Para pembicara dan narasumber dalam diskusi tersebut adalah: Dr. Koesdarminta, Rm. F. Sebastian Heatubun,Pr,, Drs., SLL., Pius Sugeng Prasetyo, Ph.D., Prof. Dr. Arief Sidharta, SH., Rm. Hermanus Sudarman, Pr., dan Subhanudin Alwy, dengan dimoderatori oleh Andreas Doweng Bolo, S.S., M.Hum.

Selain diskusi, pada kesempatan tersebut diresmikan pula Monumen Deklarasi Cinta Kampus, yang diletakan di lobby gedung 0 UNPAR. Di monumen tersebut terdapat gambar dari dua orang pendiri UNPAR yaitu Mgr.
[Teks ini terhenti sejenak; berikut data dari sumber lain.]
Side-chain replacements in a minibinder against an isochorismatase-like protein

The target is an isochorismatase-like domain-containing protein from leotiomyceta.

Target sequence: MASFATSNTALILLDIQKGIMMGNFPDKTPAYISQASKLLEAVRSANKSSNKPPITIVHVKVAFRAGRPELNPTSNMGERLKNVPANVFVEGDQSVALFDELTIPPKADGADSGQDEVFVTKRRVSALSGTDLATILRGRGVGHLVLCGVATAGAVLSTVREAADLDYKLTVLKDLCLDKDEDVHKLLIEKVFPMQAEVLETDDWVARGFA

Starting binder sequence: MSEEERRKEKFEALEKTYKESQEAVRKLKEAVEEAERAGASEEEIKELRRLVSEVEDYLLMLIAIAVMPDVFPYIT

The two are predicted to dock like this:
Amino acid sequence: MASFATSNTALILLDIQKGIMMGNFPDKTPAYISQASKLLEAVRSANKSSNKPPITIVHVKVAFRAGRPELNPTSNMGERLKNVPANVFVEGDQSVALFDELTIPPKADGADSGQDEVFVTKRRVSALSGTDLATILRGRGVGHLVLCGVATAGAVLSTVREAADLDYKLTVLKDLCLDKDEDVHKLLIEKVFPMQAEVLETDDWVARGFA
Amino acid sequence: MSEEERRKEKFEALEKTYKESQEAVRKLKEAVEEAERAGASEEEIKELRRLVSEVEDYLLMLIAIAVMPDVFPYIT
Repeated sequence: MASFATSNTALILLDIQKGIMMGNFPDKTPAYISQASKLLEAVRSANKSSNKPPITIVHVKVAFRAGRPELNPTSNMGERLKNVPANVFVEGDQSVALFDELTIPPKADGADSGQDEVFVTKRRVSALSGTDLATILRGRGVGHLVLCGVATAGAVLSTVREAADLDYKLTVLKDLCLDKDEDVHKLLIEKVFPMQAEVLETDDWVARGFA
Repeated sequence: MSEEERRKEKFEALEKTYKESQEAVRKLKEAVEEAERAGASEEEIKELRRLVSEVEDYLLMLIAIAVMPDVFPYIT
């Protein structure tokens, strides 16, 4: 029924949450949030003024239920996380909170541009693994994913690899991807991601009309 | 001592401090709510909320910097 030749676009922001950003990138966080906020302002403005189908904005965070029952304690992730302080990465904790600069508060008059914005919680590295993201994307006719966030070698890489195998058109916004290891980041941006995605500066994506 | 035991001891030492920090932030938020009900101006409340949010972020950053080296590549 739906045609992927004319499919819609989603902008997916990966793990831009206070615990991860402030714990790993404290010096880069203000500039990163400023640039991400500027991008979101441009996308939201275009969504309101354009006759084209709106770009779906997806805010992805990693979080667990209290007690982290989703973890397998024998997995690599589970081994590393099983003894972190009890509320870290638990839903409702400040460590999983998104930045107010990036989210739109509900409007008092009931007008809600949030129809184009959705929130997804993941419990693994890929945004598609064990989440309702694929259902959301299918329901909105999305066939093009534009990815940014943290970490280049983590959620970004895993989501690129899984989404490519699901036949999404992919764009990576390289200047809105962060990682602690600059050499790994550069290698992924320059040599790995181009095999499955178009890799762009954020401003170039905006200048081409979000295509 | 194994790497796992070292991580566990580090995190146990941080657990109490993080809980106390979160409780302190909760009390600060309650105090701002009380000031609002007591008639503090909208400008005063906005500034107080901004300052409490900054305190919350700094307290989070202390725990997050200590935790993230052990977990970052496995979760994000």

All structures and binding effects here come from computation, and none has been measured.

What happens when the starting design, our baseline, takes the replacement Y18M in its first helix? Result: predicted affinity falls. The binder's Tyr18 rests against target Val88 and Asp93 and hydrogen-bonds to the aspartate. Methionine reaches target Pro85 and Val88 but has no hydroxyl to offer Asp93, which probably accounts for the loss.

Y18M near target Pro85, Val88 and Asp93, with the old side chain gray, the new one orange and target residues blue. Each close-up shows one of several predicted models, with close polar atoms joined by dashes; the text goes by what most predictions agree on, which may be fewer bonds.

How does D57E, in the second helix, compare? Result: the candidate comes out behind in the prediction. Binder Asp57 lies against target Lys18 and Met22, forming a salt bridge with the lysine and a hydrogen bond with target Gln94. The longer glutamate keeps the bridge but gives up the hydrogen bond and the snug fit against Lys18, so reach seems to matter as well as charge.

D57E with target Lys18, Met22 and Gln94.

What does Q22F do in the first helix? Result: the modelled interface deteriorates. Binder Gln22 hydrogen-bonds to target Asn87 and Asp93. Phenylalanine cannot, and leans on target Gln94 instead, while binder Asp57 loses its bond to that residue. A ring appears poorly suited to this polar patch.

N. J. C. Geise, OFM dan Mgr. P. M. Arntz, OSC serta memuat kutipan tulisan dari Mgr. N. J. C. Geise, OFM: “Semoga para pemimpin dan kita sekalian jangan sampai mabuk perkembangan. Para pendiri dari semula tahu bahwa kemampuan mengelola UNPAR bersifat terbatas. Kami secara pribadi yakin bahwa universitas swasta Katolik ini tidak usah mampu bersaing dengan universitas swasta lain yang memiliki ciri komersial demi pembiayaan perkembangan raksasa. Biarlah UNPAR tergolong ke dalam universitas kecil. Yang penting, penilaian positif dari masyarakat karena: 1) bebas dari segala rupa diskriminasi; 2) karena bermutu begitu baik hingga predikat “disamakan” tetap dipertahankan; 3) karena merupakan kampus yang tenang dan aman bagi kaum muda untuk menyelesaikan studinya dalam batas waktu yang resmi. Tambahan lagi bahwa UNPAR sebagai universitas Katolik tidak dapat mengabaikan seruan yang berdengung di kalangan umat Katolik di seluruh dunia: “option for the poor”.